Para los especialistas, el funcionamiento de los chamanes y curanderos del sureste de Colombia se describe mejor como un sistema de redes que funcionan dentro y fuera de la región y que crea vínculos de aprendizaje y práctica que engloba diferentes grupos étnicos como los Siona, Kofan, Kamn’tzá y que se puede inscribir dentro de la red más extensa que cubre buena parte del piedemonte ecuatoriano y tiene ramificaciones desde la zona de confluencia del Amazonas y el Putumayo hasta las estribaciones de los Andes peruanos y bolivianos.

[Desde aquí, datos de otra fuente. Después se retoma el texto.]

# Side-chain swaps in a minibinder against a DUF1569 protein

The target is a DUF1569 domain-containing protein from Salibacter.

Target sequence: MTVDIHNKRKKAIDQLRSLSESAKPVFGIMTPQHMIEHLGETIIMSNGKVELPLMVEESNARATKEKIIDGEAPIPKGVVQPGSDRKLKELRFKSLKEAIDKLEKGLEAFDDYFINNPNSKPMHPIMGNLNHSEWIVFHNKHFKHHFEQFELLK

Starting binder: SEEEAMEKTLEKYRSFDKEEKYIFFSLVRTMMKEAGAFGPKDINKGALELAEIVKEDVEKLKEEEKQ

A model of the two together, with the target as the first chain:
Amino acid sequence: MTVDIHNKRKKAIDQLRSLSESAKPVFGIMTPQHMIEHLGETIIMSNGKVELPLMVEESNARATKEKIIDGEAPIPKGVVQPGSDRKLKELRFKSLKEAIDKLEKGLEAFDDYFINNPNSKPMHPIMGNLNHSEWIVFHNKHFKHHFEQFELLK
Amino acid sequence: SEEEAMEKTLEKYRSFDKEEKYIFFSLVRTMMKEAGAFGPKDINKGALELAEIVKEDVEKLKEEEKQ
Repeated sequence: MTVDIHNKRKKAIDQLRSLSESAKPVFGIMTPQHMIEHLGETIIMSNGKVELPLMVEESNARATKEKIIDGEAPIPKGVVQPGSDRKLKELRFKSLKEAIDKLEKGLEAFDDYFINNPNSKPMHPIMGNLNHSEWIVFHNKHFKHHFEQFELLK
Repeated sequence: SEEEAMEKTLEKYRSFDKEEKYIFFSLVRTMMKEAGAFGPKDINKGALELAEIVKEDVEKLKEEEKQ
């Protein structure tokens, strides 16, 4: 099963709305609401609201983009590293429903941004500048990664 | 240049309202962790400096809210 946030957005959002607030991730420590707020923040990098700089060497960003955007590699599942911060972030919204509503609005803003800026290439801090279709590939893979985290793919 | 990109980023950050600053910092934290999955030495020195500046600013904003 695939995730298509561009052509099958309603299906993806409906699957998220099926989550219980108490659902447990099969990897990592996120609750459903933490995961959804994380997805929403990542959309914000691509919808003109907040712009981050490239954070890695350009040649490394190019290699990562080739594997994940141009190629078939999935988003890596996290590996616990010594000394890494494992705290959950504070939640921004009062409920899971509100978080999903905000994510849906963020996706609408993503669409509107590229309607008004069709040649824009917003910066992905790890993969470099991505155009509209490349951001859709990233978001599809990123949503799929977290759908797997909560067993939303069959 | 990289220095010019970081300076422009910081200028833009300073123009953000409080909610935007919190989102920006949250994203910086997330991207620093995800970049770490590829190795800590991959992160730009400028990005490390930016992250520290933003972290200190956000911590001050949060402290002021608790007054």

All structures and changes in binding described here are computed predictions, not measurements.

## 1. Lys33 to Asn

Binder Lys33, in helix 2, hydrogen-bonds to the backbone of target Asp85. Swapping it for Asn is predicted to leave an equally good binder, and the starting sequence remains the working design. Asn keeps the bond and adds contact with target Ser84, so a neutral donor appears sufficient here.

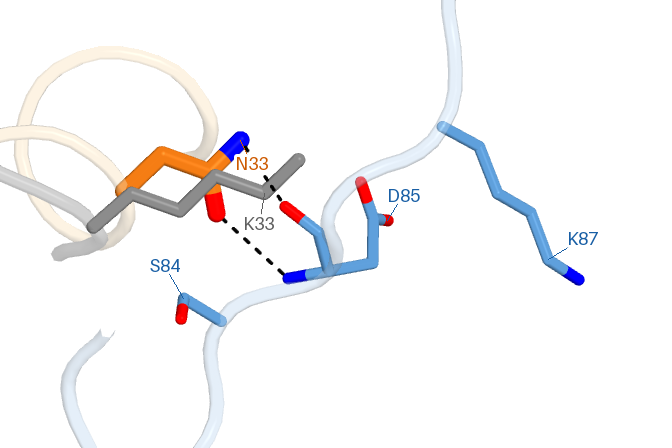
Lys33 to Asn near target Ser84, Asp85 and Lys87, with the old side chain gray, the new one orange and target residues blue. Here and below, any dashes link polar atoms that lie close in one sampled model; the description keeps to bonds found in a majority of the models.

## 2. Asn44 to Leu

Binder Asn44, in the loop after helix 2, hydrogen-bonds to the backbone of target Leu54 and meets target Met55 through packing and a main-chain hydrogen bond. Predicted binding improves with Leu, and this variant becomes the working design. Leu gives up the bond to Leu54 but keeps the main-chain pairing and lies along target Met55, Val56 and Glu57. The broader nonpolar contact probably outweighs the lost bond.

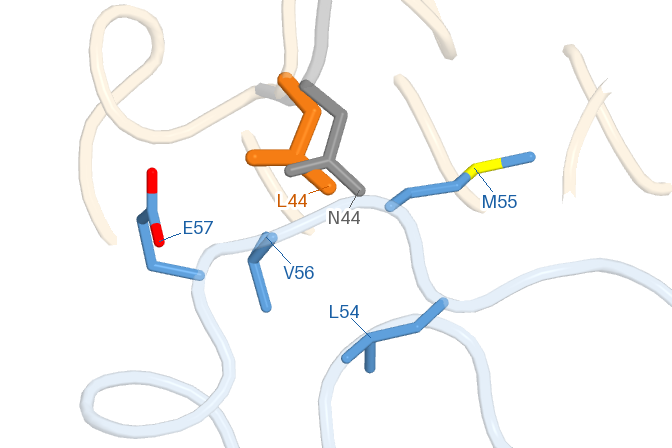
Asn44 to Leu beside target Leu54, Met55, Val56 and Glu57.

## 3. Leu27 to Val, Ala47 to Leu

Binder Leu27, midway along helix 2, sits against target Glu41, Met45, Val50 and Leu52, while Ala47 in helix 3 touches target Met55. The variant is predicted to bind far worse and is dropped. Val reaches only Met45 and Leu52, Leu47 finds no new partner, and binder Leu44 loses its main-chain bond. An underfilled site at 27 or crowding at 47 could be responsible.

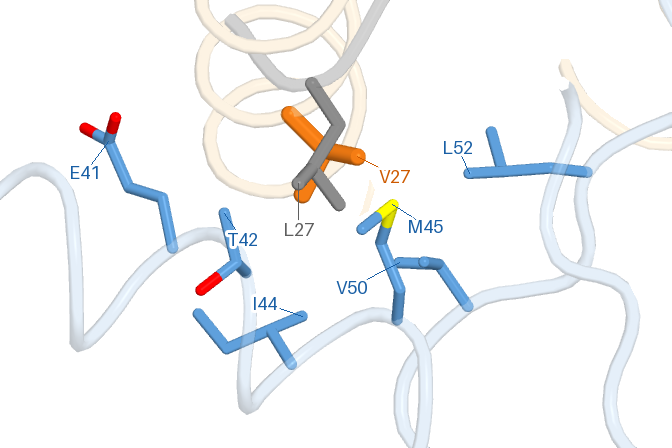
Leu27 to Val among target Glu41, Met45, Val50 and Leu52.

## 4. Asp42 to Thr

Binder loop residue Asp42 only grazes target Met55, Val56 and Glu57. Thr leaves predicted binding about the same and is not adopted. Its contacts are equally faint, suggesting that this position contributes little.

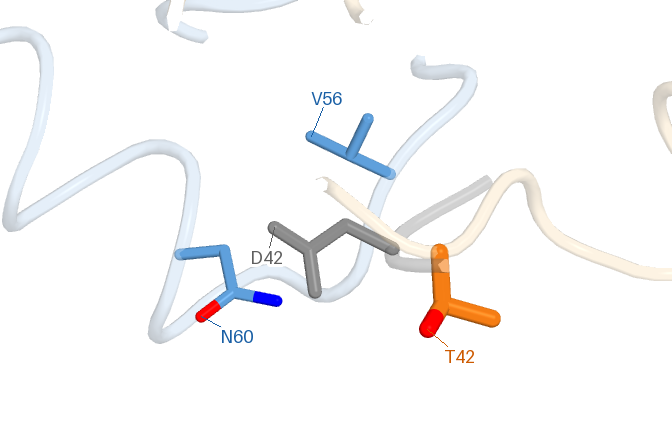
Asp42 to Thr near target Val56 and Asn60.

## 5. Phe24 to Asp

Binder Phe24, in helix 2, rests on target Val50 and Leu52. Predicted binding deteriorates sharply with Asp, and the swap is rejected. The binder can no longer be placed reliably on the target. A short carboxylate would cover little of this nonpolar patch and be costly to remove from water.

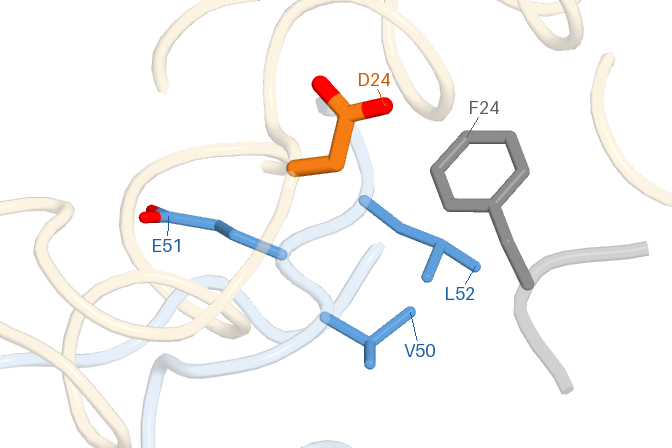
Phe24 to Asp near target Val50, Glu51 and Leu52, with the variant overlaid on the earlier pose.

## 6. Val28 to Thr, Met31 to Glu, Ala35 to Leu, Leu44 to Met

Las redes se fundamentan también en el intercambio de mitos y narrativas chamánicas al igual que de plantas y productos entre grupos que son especialistas en su manipulación. La pertenencia total a este complejo mítico y chamánico muestra, entre los Inga de hoy, la continuidad de una tradición muy antigua, y su desplazamiento a su actual territorio, en lugar de debilitar esos lazos, ensanchó su cobertura, al igual que ha sucedido con otras regiones como la costa peruana o las ciudades de Ecuador, Perú y Colombia.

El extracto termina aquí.